IS is intended to improve the performance of a lens when hand held, in situations where hand-holding is either not possible, or difficult. If you have enough light to follow the Focal Length Reciprocal rule, which states that a shutter speed of 1/FocalLength at a minimum (without IS) should be used to capture a sharp photo, then turn off IS. If you do not have enough light to capture a sharp photo at a proper exposure with the reciprocal rule, then you should enable IS before you increase the ISO. The IS system of the 18-55 might get you 1-2 stops of additional hand-holdability, while better IS (such as that on the 100-400mm) may get you up to 3-4 stops additional hand-holdability.
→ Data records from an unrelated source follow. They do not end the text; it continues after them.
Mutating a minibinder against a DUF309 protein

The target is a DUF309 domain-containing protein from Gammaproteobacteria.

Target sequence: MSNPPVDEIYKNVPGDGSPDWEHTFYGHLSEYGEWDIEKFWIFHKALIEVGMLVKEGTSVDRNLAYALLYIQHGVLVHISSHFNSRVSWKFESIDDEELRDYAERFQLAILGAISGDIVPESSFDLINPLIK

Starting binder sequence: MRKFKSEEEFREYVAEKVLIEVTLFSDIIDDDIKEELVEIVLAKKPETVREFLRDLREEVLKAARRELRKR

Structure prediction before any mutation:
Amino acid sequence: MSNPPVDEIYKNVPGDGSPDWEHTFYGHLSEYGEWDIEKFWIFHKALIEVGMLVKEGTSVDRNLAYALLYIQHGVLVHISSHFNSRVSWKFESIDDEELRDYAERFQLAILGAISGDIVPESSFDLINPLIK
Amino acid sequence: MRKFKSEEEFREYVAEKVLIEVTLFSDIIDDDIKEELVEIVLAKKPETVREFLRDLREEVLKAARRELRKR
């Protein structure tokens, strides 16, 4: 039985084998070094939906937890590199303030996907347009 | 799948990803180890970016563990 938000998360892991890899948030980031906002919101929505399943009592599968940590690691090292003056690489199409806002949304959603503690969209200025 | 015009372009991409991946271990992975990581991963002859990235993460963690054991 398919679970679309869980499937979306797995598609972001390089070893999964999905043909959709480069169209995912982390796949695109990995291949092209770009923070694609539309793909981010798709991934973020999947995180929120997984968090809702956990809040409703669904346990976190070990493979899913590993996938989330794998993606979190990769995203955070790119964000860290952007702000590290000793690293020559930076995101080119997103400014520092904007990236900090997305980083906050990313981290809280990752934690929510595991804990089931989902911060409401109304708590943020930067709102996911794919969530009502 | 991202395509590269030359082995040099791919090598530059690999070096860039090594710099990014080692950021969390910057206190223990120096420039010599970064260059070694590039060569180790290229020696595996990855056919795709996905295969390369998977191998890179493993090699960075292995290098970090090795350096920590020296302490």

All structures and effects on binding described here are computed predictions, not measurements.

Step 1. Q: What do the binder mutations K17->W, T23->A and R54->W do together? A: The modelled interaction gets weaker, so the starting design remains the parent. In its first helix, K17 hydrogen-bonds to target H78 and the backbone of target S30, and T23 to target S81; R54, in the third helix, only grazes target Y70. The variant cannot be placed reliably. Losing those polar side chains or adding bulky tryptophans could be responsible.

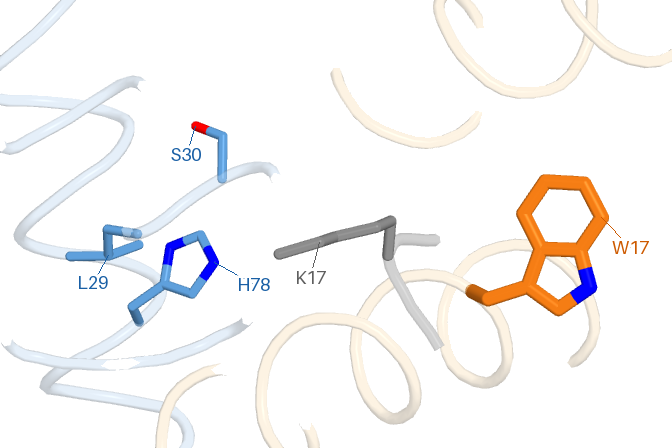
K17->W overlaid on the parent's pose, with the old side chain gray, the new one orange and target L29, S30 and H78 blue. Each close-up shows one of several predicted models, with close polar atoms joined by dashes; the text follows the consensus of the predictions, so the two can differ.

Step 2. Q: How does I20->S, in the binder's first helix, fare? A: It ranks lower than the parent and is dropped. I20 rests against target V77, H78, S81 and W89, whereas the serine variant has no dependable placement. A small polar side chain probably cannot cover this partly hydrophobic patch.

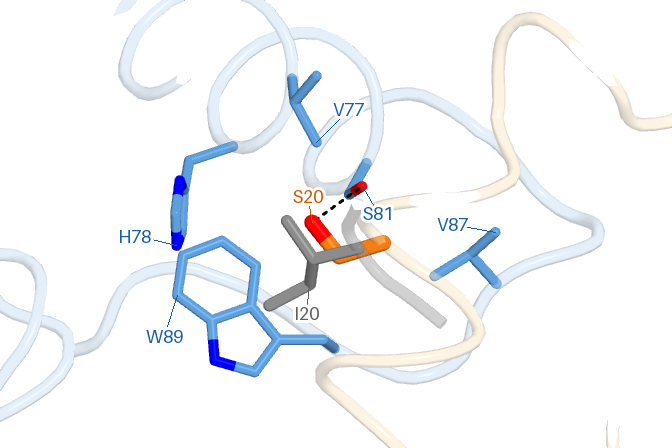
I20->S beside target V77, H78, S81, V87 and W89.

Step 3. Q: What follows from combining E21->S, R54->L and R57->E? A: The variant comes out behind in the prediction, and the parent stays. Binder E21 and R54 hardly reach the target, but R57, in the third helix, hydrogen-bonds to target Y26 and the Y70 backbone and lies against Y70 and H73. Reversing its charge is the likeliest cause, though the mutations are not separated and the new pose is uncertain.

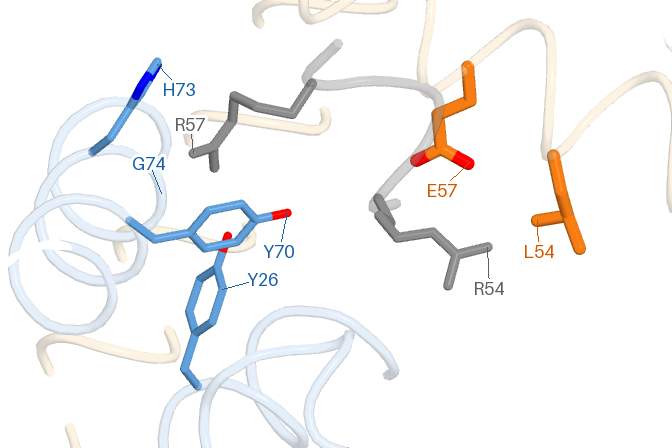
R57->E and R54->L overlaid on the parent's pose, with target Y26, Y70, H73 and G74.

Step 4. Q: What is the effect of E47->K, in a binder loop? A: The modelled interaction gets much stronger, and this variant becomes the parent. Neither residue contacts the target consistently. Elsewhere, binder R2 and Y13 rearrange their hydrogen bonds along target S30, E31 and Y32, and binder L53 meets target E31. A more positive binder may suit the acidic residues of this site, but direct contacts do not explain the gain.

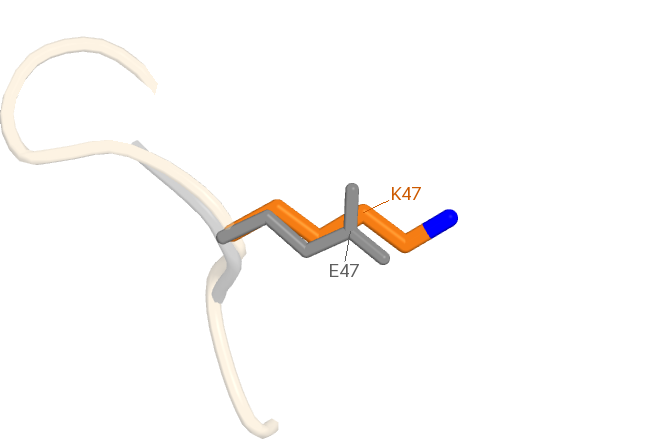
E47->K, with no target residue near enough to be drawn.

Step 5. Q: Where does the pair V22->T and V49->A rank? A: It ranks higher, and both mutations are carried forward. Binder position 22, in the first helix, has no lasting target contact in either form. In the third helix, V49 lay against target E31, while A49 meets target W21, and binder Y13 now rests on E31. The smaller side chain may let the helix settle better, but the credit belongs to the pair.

That means you could reduce the shutter speed up to two stops lower than the reciprocal rule would dictate, and get a clear shot. At 55mm, that would mean a shutter speed of 1/15s (+2s tops) should be sufficient. At 400mm, that would mean a shutter speed of 1/100s (+3 stops).

If you are unable to get a shot by enabling IS, then its finally time to crank up your ISO. As a general rule, I try to keep my ISO as low as possible. In the case of shooting wildlife and birds, I tend to set my ISO to Auto, and unless I'm photographing in bright daylight, I turn IS on in mode 1 (stabilization in both horiz and vert planes.)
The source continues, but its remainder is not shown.